--- What is expected ---
Look for the word "against" in the material below. Copy each line that has it.

--- The data ---
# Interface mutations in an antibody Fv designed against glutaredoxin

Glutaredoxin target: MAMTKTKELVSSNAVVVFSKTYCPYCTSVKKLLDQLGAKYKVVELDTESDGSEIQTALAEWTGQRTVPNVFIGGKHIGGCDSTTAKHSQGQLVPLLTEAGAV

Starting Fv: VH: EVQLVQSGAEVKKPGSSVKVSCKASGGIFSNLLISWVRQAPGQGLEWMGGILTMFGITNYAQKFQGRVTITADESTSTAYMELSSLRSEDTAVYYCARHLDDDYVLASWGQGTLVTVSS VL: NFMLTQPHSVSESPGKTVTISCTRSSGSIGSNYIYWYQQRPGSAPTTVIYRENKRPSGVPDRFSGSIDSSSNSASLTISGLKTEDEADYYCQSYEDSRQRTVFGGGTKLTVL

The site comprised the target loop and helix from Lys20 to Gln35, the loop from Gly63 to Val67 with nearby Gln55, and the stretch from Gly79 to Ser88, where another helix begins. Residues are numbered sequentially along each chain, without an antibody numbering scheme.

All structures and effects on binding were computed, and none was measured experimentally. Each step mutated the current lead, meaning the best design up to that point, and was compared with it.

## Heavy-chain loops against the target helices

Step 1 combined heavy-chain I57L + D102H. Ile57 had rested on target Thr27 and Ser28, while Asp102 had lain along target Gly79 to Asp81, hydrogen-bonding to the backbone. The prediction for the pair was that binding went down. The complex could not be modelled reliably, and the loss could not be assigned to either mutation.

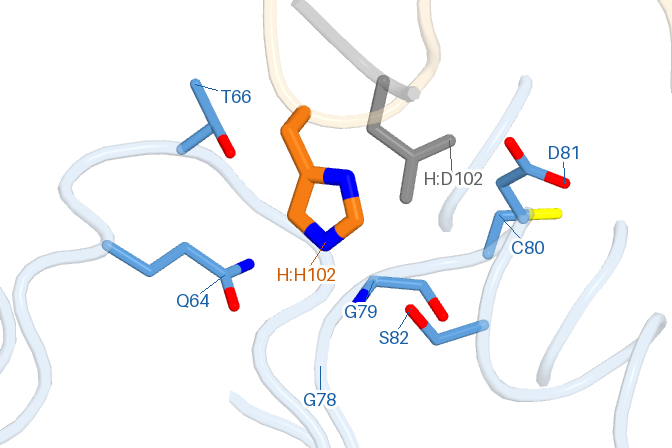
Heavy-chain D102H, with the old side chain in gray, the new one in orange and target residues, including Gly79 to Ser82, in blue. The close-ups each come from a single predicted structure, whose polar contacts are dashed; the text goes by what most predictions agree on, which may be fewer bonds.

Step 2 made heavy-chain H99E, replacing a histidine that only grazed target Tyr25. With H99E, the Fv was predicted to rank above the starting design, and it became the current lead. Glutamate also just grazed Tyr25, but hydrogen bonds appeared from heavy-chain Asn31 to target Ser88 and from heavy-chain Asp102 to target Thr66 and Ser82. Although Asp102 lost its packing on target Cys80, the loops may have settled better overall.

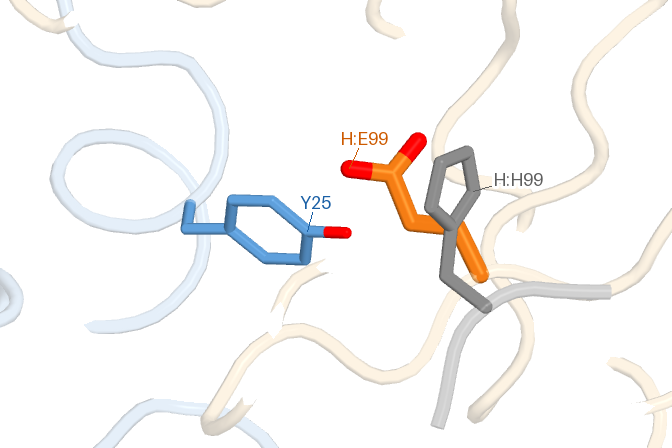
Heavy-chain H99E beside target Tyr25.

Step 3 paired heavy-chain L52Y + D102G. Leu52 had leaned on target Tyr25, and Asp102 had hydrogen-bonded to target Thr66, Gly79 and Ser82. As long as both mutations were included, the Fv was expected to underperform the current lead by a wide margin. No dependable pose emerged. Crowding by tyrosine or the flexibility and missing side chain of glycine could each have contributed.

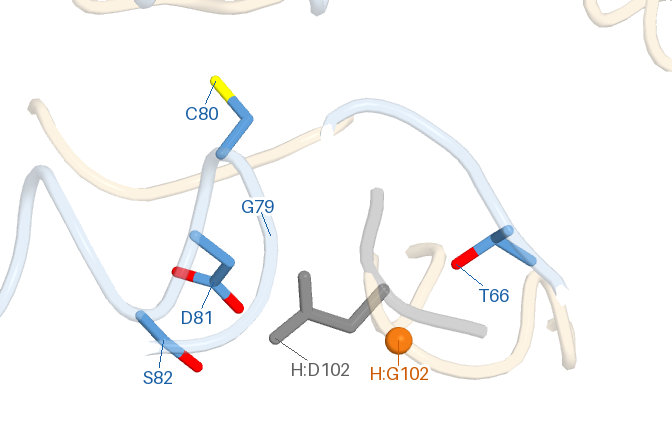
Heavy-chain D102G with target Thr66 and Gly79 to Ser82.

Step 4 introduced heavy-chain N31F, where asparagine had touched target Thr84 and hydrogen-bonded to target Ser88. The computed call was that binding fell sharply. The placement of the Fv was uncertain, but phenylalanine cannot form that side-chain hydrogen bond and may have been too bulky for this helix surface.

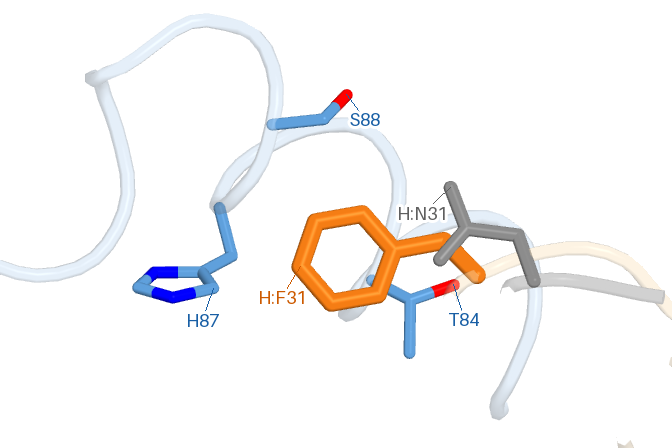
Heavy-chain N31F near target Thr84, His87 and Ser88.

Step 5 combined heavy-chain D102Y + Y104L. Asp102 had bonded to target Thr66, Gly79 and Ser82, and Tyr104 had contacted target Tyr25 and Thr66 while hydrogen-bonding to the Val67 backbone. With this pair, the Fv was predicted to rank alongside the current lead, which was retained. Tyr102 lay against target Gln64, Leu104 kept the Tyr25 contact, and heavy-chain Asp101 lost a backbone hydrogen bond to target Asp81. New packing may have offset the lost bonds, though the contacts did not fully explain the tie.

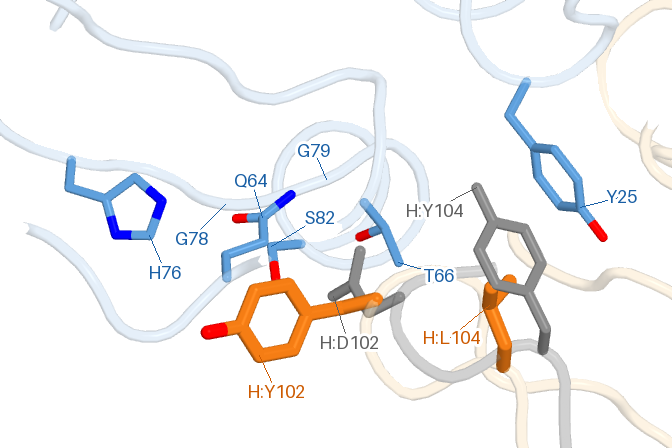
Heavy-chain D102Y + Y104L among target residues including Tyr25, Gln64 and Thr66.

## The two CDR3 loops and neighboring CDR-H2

--- Expected output ---
# Interface mutations in an antibody Fv designed against glutaredoxin
## Heavy-chain loops against the target helices
Step 5 combined heavy-chain D102Y + Y104L. Asp102 had bonded to target Thr66, Gly79 and Ser82, and Tyr104 had contacted target Tyr25 and Thr66 while hydrogen-bonding to the Val67 backbone. With this pair, the Fv was predicted to rank alongside the current lead, which was retained. Tyr102 lay against target Gln64, Leu104 kept the Tyr25 contact, and heavy-chain Asp101 lost a backbone hydrogen bond to target Asp81. New packing may have offset the lost bonds, though the contacts did not fully explain the tie.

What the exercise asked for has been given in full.